> PROBLEM DESCRIPTION:
Your task is to repeat the entries exactly from their first line through the line with "In silico complex, binder", and to stop there.
*** Opening of EXERCISE INPUT ***
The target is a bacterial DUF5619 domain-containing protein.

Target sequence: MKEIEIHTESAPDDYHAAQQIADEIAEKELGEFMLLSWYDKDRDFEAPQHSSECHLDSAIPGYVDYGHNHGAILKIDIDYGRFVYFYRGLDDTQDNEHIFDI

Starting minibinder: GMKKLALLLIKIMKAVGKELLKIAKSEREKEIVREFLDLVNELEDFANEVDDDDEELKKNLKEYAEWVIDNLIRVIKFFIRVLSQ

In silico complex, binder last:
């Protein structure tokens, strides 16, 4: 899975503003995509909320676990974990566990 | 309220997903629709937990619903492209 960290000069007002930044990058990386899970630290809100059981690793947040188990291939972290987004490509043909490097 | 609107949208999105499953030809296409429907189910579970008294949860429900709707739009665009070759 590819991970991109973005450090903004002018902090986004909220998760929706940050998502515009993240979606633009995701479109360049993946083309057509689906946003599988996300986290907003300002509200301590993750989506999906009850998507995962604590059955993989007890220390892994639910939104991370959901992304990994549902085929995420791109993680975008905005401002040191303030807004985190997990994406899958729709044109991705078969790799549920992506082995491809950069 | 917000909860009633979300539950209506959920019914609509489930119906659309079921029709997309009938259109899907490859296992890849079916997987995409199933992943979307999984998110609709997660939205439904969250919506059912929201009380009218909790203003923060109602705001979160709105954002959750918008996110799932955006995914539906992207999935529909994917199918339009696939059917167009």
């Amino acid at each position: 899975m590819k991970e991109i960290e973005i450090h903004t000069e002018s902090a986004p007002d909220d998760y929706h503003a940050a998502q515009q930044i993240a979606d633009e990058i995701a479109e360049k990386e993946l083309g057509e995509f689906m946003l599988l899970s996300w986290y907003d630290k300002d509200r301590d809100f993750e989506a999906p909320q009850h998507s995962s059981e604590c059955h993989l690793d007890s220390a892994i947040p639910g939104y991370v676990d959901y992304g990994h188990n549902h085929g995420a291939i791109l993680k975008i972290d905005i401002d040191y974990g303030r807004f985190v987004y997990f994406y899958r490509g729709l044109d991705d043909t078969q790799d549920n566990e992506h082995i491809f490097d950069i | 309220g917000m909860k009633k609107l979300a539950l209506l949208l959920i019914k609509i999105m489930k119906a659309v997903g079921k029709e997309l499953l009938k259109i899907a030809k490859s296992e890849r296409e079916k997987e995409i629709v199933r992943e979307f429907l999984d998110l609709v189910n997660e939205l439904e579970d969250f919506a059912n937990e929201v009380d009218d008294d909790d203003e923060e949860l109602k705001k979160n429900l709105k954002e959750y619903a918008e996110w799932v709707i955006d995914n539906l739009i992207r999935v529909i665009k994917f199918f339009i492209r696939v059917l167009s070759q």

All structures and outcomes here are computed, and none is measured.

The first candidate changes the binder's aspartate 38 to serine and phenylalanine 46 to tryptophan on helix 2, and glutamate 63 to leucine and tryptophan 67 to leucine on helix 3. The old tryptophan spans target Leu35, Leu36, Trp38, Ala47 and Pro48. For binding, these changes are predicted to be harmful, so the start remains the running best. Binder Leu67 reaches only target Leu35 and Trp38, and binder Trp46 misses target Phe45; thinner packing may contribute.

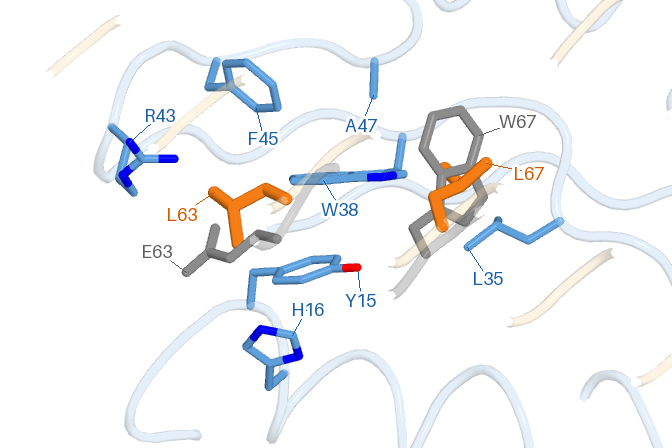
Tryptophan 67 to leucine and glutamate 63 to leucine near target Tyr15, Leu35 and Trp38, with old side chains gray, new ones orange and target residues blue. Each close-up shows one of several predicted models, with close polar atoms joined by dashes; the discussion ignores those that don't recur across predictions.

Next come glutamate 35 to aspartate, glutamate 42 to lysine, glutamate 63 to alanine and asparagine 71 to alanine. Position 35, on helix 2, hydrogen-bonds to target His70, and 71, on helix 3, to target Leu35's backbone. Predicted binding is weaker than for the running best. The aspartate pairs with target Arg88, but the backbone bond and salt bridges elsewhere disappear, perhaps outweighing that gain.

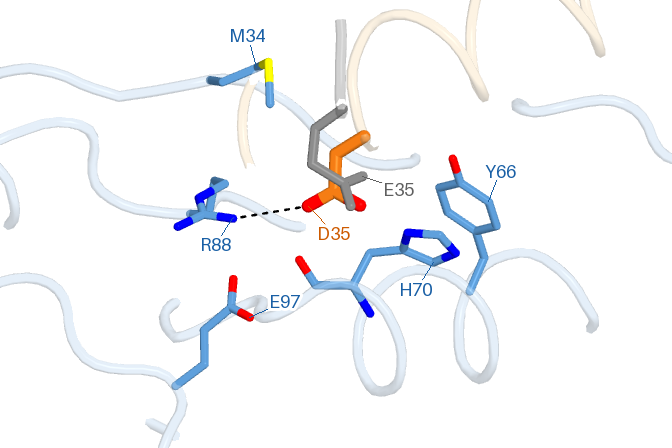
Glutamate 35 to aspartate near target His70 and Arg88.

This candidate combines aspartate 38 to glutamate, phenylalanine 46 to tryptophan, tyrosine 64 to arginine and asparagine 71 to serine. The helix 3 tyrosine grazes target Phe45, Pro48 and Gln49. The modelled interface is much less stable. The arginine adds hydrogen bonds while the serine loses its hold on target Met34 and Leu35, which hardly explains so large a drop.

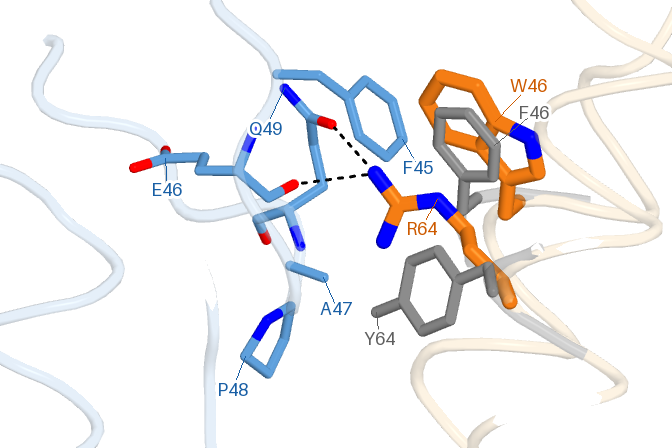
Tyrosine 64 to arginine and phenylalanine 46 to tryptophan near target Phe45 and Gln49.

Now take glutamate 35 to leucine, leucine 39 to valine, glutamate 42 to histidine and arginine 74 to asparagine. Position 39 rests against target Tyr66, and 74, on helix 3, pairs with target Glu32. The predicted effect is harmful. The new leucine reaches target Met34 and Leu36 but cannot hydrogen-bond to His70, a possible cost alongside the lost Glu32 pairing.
*** Close of EXERCISE INPUT ***
> ANSWER:
The target is a bacterial DUF5619 domain-containing protein.

Target sequence: MKEIEIHTESAPDDYHAAQQIADEIAEKELGEFMLLSWYDKDRDFEAPQHSSECHLDSAIPGYVDYGHNHGAILKIDIDYGRFVYFYRGLDDTQDNEHIFDI

Starting minibinder: GMKKLALLLIKIMKAVGKELLKIAKSEREKEIVREFLDLVNELEDFANEVDDDDEELKKNLKEYAEWVIDNLIRVIKFFIRVLSQ

In silico complex, binder last:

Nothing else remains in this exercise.